Antonio Rodríguez Huéscar





En medio del barullo de los múltiples actos conmemorativos del centenario de Ortega -en algunos de los cuales, desde luego, estoy participando-, me paro a veces a reflexionar si en ésta, como en todas las celebraciones análogas, no sería conveniente preguntarse cómo le hubiera gustado al personaje recordado que se le conmemorase, qué actos de homenaje le hubieran sido gratos y cuáles no. Cierto que el homenajeado no puede contestar, pero sí podrían hacerlo por él su obra, el sentido de su pensamiento y de su vida, e incluso, en el caso de que aún alienten personas que le conocieron y trataron de cerca, como es el de Ortega, el testimonio directo de esas personas. Yo tengo el inestimable privilegio de ser una de ellas -desde la perspectiva del discipulado y la amistad. Y, usando de la relativa justificación que esta doble condición me otorga, me atrevería a señalar unos cuantos desiderata de este centenario.
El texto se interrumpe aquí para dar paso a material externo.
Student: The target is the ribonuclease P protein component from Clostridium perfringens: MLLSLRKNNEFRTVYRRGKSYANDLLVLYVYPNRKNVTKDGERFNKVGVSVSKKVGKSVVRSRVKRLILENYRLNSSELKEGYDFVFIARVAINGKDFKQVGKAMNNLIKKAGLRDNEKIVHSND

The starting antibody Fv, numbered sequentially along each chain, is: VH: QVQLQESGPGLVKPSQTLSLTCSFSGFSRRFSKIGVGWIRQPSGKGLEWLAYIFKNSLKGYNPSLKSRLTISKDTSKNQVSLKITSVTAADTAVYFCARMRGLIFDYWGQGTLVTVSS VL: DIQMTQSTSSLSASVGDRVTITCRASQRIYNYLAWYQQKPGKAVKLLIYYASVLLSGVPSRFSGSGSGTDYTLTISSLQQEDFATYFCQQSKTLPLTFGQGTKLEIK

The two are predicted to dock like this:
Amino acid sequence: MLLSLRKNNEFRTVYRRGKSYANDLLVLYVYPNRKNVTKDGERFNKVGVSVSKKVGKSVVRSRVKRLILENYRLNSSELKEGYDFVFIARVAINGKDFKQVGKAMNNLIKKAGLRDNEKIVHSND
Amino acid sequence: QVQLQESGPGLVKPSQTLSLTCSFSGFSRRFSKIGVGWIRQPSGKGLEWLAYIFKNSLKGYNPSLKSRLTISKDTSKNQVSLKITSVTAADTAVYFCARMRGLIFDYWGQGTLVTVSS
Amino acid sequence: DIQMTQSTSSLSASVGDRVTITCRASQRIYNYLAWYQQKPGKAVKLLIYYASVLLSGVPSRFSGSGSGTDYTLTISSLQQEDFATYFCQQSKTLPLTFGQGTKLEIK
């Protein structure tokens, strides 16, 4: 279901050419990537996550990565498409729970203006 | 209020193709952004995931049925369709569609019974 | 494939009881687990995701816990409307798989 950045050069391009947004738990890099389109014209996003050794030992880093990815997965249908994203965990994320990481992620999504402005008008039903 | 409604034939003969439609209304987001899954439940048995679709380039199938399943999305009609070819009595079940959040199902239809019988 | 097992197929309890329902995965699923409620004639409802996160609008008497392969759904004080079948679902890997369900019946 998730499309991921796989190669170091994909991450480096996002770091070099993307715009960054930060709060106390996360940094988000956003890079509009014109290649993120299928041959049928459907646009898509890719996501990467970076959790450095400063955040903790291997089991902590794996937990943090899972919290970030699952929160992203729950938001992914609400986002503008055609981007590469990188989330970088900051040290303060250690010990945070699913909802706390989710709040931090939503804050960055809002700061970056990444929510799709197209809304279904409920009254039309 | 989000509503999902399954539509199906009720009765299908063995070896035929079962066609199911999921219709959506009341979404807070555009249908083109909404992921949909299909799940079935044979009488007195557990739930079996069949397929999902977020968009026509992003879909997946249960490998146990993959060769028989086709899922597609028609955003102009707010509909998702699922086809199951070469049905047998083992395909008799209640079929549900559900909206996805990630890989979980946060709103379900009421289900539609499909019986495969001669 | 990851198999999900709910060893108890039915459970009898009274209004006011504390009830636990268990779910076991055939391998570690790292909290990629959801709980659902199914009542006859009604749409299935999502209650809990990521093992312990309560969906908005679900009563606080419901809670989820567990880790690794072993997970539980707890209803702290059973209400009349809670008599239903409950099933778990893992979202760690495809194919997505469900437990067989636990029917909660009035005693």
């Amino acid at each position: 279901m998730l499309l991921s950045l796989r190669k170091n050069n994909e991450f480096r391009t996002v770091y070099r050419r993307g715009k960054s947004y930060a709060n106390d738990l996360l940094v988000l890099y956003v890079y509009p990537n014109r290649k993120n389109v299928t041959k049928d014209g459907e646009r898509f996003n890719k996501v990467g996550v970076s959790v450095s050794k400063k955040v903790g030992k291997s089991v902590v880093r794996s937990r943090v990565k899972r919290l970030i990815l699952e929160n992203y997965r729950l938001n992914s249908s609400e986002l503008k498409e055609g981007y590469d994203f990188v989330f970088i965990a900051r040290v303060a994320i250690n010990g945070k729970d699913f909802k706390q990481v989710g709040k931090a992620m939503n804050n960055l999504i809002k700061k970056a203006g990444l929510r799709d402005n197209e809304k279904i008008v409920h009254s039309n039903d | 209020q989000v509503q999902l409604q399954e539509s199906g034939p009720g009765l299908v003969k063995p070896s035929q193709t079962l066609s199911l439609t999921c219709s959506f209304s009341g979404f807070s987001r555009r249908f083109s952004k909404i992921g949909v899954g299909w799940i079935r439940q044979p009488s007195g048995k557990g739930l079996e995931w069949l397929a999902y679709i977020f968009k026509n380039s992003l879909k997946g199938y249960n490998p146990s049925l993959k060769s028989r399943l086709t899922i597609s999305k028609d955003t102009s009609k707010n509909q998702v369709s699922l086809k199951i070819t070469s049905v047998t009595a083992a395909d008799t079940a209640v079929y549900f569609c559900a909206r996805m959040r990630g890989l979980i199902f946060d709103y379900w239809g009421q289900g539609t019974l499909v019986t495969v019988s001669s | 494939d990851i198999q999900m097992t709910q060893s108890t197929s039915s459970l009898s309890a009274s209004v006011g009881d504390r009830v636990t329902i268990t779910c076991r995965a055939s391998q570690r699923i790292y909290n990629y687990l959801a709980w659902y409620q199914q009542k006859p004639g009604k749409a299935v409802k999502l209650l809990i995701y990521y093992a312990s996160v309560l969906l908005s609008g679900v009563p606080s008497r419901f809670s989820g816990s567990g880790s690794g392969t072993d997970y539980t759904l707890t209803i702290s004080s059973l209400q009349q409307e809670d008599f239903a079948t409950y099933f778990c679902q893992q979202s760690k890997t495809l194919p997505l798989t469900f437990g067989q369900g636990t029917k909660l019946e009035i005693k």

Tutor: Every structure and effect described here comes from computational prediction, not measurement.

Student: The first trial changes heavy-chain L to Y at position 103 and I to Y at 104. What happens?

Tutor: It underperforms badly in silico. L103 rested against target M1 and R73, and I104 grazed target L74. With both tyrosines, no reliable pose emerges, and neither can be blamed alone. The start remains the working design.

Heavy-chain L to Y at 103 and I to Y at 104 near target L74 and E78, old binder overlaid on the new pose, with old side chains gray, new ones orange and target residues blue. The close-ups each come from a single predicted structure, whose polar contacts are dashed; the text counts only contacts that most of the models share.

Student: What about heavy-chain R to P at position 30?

Y, para empezar, habría que recordar que a Ortega no le gustaban los homenajes «oficiales»: que, como es bien sabido, nunca quiso ser académico, y que la única condecoración que aceptó fue la medalla de la Villa de Madrid, Ortega no quiso ser muchas cosas que pudo y que hubieran tentado a tantas y tantas personas, y aun a personajes ilustres: no quiso asumir cargos políticos, y le hubiera sido relativamente fácil alcanzar los más altos, ni, por supuesto, administrativos ni académicos. Todos estos «honores» no constituyeron para él ni siquiera «tentaciones», tampoco lo fue, en absoluto, el éxito económico. Por el contrario, toda su vida estuvo presidida por el signo de la «impecuniosidad» -como él decía. Marías, en su Ortega I, menciona cinco «tentaciones», que posiblemente sí lo fueron, pero a las que resistió con decisión: el regeneracionismo, diríamos, «integral -aunque insuficiente- y a ultranza, estilo Costa»; la literatura -obvia tentación para quien poseía tan extraordinarias dotes literarias («o se hace literatura, o se hace precisión, o se calla uno»)-; la erudición («disjecta membra», «cajón de sastre»; la ciencia, no sólo la así llamada sensu strictissimo, sino incluso la que, en general, caracterizaba el tipo intelectual del Gelehrte ademán. No cayó en ninguna de ellas, porque tenía muy claro cuál era su destino y que éste se identificaba con el de su pueblo. Su vocación intelectual no podía, pues, realizarse al margen de éste, sino inmerso en él «reabsorbiéndolo», para «salvarse» con él. Cualquier otra actitud le hubiera parecido una falsificación, pecado capital para Ortega: «La necesidad humana es el terrible imperativo de autenticidad». Ahora bien, en todas las conmemoraciones hay, junto a un impulso noble y positivo en su raíz, una enorme dosis de convencionalismo, de falsificación y aun de frivolidad -para no hablar de cosas más inconfesables. De acuerdo con ello, yo creo que lo que Ortega hubiese deseado para su centenario habría sido un mínimo de garrulería, solemnidad e «incienso» evanescente y un máximo de autenticidad, que podría traducirse en los siguientes hechos concretos:

En primer lugar, en su conocimiento más amplio y profundo de su obra y de su vida. La bibliografía sobre Ortega, aunque ya abundante, cuenta con muy pocos estudios que merezcan el calificativo de fundamentales para la exposición e interpretación de su pensamiento -y de su vida. Este sería, pues, el primer desideratum concreto: la presentación de alguno, o algunos, de estos trabajos -o por lo menos la seguridad de que alguno se está gestando; tengo noticia de uno que se encuentra en esta situación (aunque no sé si llegará a terminarse en lo que queda de año), pero da la casualidad de que su autor es el mismo de alguno de esos «muy pocos» ya existentes.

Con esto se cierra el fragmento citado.